Buxton Memorial Fountain
The Buxton Memorial Fountain (Eng. Buxton Memorial Fountain ) is an out of order drinking fountain in London. Client was the MP and philanthropist Charles Buxton in memory of his father Sir Thomas Buxton , also MP and social reformer as well as his contemporaries and others. a. William Wilberforce , Thomas Clarkson , Thomas Macaulay , who all played their part in the abolition of slavery in the British Empire in 1834 through the Slavery Abolition Act 1833 .
Emergence
The hobby architect Charles Buxton created the neo-Gothic design himself with the support of the architect Samuel Sanders Teulon. It was inaugurated in Parliament Square in 1866 . The cost was around £ 1200 . In the course of the redesign of the square after the Second World War , the fountain was dismantled in 1949 and only rebuilt in 1957 at its current location in Victoria Tower Gardens .
The fountain was restored from 2006 and returned to the public on March 25, 2007. The date was the 200th anniversary of the Slave Trade Act 1807 , which did not abolish slavery itself, but it did abolish the slave trade .
layout
The floor plan of the pavilion is octagonal. The actual fountain is located inside the pavilion, which can be reached via three steps. Four basins are attached to a central pillar made of gray granite . The water came out of four snapdragons.
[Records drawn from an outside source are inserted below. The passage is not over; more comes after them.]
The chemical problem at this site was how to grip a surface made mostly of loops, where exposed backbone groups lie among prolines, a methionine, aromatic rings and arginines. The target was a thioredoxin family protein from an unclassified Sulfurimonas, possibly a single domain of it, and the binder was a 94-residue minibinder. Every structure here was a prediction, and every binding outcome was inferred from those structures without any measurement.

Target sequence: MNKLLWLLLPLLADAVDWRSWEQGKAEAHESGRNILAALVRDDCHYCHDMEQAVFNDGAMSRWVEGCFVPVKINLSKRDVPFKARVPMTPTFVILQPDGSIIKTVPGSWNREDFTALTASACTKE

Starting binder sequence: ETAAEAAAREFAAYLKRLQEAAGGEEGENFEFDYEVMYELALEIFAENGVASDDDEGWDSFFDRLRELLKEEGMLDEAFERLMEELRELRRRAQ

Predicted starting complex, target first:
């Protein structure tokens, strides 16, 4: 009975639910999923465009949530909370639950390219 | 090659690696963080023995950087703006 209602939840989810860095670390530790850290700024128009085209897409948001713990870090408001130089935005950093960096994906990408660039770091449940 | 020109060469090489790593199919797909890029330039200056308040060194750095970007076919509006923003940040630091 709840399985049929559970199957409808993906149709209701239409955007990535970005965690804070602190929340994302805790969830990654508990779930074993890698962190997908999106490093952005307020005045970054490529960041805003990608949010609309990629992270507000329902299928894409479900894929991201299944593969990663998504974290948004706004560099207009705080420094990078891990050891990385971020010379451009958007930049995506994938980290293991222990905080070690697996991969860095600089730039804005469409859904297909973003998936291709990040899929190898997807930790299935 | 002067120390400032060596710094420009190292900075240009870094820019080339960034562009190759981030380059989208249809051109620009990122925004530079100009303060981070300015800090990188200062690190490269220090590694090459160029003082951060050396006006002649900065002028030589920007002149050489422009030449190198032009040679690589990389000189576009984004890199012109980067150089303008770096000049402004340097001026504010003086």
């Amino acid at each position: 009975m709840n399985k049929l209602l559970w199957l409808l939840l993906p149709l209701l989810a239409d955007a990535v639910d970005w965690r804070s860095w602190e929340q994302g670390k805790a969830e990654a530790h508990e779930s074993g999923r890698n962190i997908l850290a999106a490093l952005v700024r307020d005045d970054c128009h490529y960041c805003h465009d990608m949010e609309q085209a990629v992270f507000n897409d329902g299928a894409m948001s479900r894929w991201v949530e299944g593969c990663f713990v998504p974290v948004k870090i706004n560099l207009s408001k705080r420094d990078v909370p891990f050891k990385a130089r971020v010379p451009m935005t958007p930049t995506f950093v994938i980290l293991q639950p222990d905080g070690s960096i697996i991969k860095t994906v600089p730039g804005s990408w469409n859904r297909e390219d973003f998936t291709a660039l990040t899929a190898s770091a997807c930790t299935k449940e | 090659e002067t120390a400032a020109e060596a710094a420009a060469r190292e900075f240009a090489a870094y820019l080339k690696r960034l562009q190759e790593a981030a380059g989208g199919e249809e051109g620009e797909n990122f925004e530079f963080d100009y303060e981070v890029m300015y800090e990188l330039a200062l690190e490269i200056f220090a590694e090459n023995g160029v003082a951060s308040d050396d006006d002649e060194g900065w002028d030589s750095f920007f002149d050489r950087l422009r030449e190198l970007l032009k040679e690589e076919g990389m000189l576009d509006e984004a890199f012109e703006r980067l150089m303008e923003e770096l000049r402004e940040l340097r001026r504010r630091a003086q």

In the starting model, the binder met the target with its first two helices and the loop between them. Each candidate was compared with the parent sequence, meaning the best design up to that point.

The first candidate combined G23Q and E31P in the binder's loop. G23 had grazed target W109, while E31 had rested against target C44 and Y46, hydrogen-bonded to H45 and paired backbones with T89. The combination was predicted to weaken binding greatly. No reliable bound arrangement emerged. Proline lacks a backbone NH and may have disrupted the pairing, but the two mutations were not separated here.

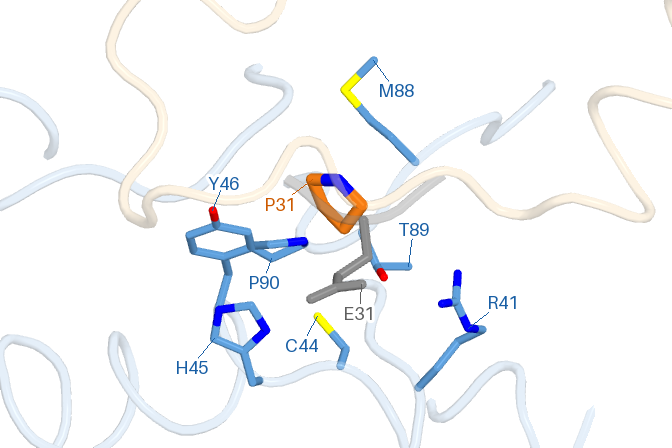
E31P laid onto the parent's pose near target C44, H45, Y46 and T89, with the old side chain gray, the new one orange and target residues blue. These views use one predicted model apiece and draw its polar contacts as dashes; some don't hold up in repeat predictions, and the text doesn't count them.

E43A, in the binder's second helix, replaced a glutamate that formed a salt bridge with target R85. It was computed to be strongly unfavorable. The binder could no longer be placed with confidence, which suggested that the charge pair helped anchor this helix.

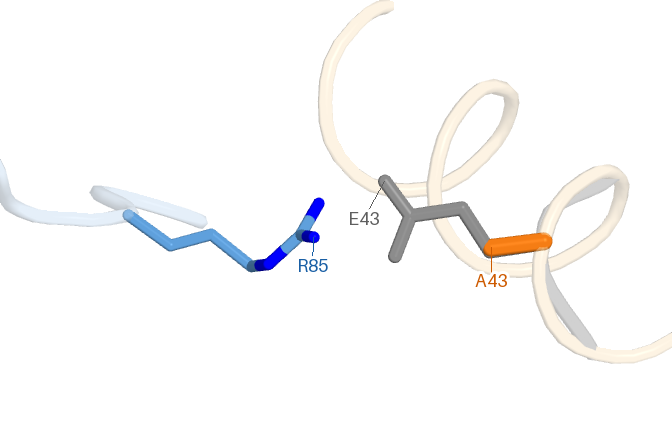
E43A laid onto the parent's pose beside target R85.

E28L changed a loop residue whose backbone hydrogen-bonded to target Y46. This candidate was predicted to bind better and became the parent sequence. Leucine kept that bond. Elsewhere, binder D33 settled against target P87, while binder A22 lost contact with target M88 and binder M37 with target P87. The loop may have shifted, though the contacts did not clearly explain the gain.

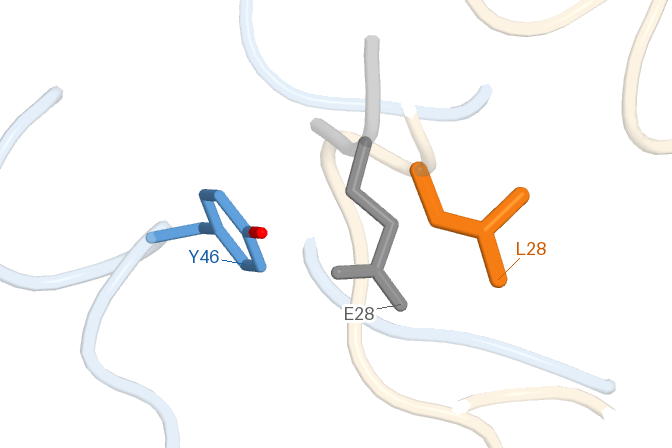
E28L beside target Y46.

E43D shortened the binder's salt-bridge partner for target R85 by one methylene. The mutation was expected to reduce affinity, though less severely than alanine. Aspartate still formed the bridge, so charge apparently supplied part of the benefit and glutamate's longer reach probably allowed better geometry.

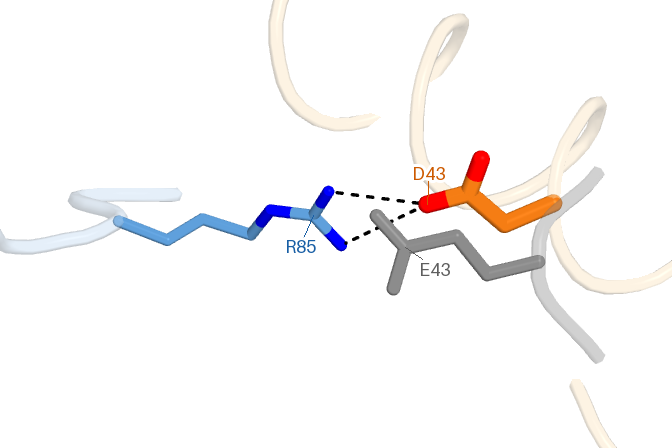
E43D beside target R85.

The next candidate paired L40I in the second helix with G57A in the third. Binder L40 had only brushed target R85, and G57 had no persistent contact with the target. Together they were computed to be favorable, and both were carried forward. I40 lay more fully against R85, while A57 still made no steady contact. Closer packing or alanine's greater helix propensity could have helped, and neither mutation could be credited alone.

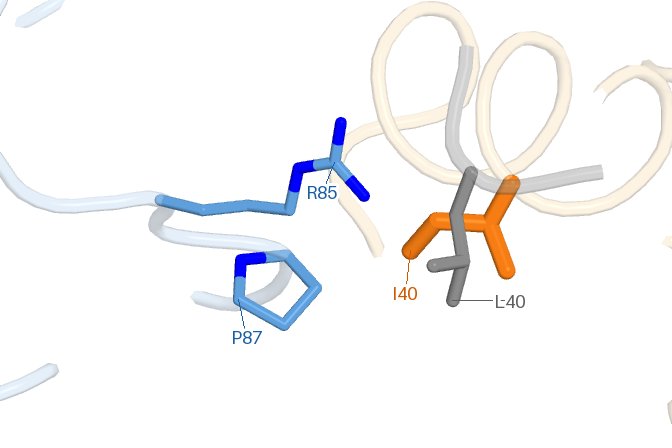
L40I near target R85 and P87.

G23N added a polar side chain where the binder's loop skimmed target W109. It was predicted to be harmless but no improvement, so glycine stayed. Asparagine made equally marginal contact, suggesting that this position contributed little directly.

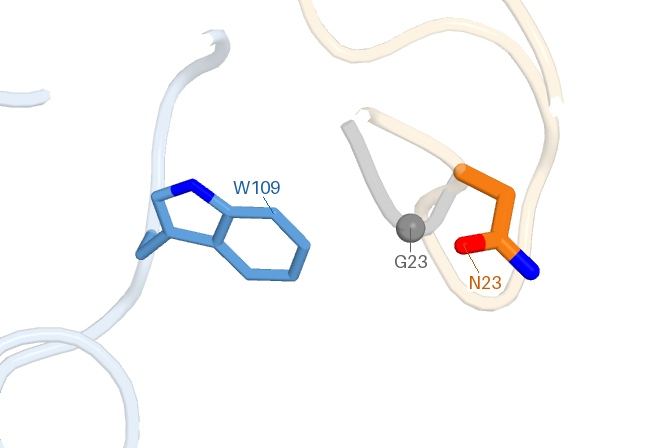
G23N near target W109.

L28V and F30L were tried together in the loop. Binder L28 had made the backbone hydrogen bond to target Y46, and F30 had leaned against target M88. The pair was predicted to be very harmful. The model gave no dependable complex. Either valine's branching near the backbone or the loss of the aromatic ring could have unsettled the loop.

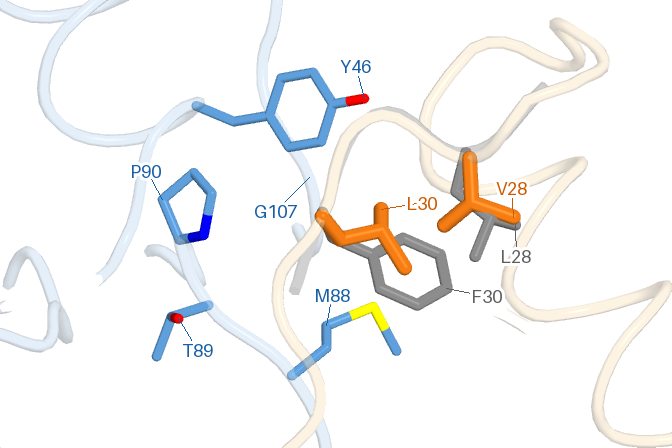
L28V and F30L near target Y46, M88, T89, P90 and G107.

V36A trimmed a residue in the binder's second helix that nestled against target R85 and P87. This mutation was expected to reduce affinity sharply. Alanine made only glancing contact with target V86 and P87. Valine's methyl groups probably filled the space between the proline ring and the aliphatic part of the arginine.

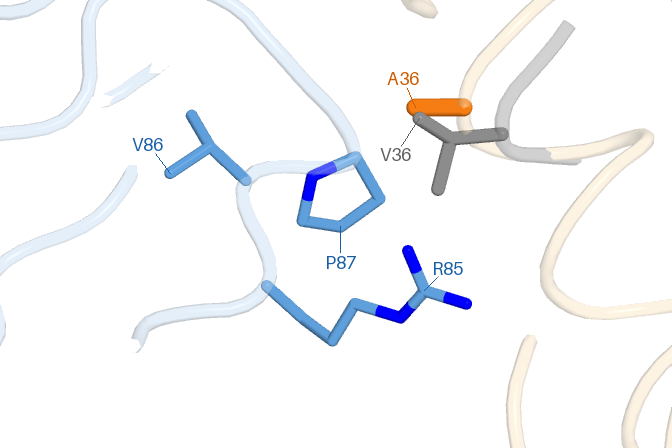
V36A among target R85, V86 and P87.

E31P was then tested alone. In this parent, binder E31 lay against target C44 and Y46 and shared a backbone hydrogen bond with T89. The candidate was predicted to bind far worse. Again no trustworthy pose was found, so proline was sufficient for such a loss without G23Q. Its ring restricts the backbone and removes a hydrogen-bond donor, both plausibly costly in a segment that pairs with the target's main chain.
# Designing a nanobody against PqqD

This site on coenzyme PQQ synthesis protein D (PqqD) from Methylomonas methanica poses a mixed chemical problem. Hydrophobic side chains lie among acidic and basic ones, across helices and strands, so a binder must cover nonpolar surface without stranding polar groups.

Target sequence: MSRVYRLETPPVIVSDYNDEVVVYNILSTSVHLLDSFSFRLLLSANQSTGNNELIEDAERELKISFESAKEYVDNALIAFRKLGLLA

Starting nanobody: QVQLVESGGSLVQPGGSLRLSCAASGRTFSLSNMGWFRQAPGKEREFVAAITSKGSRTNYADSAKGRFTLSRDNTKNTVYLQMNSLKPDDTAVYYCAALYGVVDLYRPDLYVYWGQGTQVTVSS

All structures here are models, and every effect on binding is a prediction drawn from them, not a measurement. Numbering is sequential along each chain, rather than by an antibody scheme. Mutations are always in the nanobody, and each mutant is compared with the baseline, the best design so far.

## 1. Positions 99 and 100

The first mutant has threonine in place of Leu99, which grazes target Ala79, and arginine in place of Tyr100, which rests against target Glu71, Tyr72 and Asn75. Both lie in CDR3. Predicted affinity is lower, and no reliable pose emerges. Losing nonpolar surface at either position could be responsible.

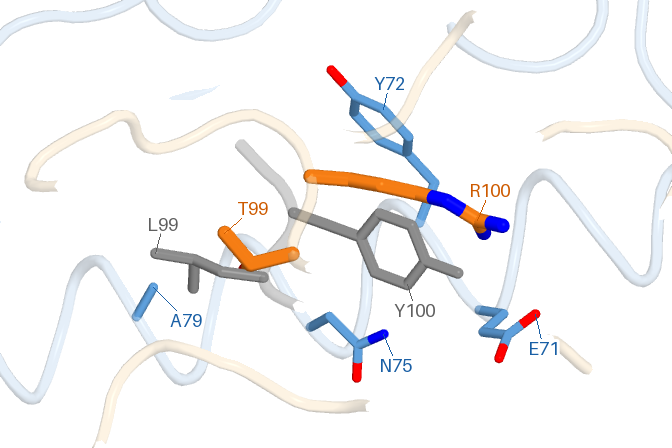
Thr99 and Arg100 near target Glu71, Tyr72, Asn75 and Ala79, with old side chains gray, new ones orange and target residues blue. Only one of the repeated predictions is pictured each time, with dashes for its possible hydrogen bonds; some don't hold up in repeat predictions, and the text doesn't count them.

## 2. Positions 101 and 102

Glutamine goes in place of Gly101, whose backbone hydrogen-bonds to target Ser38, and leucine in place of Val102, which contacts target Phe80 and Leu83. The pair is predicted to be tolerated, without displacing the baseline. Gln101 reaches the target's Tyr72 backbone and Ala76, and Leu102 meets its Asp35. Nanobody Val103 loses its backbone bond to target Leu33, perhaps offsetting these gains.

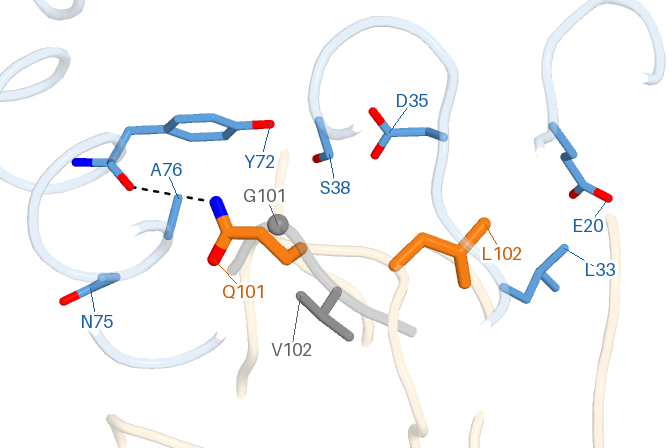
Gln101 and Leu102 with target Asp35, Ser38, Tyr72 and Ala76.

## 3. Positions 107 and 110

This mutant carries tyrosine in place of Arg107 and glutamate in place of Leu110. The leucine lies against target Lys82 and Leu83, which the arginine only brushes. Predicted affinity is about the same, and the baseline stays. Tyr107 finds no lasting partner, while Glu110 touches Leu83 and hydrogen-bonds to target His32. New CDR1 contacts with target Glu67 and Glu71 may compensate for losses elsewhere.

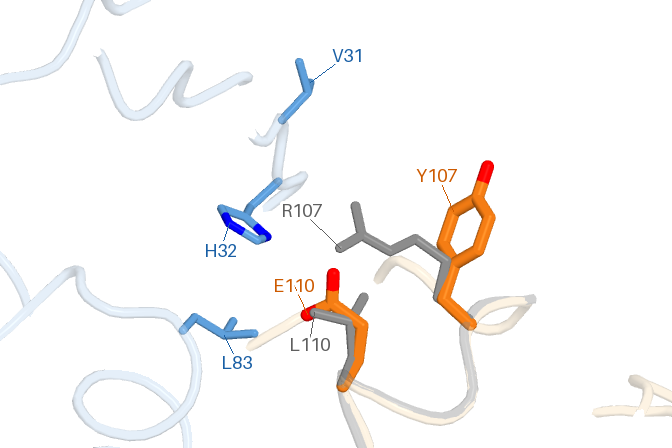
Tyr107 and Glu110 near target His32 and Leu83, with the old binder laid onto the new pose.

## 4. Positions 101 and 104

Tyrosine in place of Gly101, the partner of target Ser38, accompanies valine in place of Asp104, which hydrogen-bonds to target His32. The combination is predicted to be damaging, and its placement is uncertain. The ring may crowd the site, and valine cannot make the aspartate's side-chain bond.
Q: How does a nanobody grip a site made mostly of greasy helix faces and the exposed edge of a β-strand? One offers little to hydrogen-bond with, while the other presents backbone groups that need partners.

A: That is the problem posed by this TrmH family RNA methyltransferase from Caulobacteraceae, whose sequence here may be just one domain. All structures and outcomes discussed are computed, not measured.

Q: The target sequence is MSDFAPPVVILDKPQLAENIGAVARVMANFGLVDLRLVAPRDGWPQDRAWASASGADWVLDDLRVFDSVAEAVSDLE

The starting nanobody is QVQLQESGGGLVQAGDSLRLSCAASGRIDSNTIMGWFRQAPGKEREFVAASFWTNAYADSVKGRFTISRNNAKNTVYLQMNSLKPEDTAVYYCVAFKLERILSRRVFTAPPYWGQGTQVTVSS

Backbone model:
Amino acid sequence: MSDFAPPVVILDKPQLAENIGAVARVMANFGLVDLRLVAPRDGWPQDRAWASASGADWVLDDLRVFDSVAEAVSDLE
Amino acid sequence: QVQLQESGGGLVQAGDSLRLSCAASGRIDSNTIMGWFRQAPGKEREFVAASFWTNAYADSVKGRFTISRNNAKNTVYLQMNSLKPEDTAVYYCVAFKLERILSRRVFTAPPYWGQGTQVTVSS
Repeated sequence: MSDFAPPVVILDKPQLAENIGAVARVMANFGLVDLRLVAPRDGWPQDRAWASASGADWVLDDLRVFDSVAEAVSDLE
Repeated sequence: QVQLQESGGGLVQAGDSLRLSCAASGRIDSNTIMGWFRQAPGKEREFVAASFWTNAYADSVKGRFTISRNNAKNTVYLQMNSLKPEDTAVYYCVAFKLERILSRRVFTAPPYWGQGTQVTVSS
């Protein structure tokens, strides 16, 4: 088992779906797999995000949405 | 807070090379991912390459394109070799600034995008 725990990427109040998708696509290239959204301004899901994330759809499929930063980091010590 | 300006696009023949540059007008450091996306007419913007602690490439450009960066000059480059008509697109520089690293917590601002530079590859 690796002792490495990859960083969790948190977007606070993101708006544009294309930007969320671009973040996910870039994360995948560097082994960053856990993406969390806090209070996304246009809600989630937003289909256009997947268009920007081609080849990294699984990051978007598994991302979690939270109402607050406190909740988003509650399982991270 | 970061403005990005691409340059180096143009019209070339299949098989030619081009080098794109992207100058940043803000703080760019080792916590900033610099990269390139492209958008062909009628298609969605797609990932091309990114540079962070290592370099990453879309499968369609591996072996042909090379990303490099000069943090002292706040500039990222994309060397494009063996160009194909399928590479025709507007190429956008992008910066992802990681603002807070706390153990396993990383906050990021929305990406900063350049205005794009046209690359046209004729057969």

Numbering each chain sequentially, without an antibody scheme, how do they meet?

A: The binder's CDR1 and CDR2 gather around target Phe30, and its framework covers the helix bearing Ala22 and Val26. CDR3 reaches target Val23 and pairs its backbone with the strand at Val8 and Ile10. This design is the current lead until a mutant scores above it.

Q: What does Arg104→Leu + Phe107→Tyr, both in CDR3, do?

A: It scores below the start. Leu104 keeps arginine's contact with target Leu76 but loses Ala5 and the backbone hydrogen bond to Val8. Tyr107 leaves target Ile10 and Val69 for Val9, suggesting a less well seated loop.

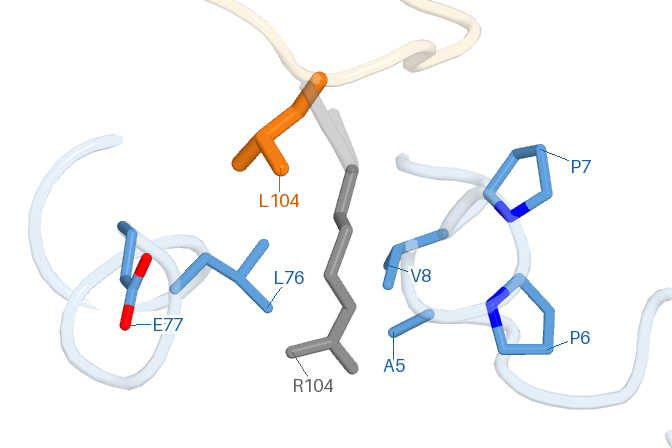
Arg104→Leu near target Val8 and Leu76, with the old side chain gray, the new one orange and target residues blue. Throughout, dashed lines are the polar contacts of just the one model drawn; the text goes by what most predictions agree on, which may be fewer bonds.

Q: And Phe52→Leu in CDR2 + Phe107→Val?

A tracery made of limestone rests on eight four-part column groups made of red granite . It is decorated with half columns , mosaics, and floral and animal elements. Bronze figures of English rulers from different epochs once stood on eight small plinths between the pinnacles . a. of Caratacus , leader of the southern English Catuvellaunen , the Anglo-Scandinavian King Canute the Great , the Anglo-Saxon Alfred the Great , William the Conqueror and finally Queen Victoria . They have since been stolen several times and are currently missing.
The most striking feature is the roof in the form of an eight-sided pyramid . It is clad in brightly colored enameled iron elements with a neo-Byzantine influence.
Individual evidence
- ↑ Listing of 18 historic buildings amended to highlight their links to the abolition of slavery. September 29, 2009. Retrieved May 27, 2018 .
- ↑ protest disrupts slavery service . March 27, 2007 ( bbc.co.uk [accessed May 20, 2018]).
- ^ Westminster: King St, Great George St and the Broad Sanctuary | British History Online. Retrieved June 9, 2018 .
- ↑ Historic England: BUXTON MEMORIAL FOUNTAIN, VICTORIA TOWER GARDENS, City of Westminster - 1066151 | Historic England. Retrieved May 27, 2018 .
Web links
Coordinates: 51 ° 29 '46 " N , 0 ° 7' 29.3" W.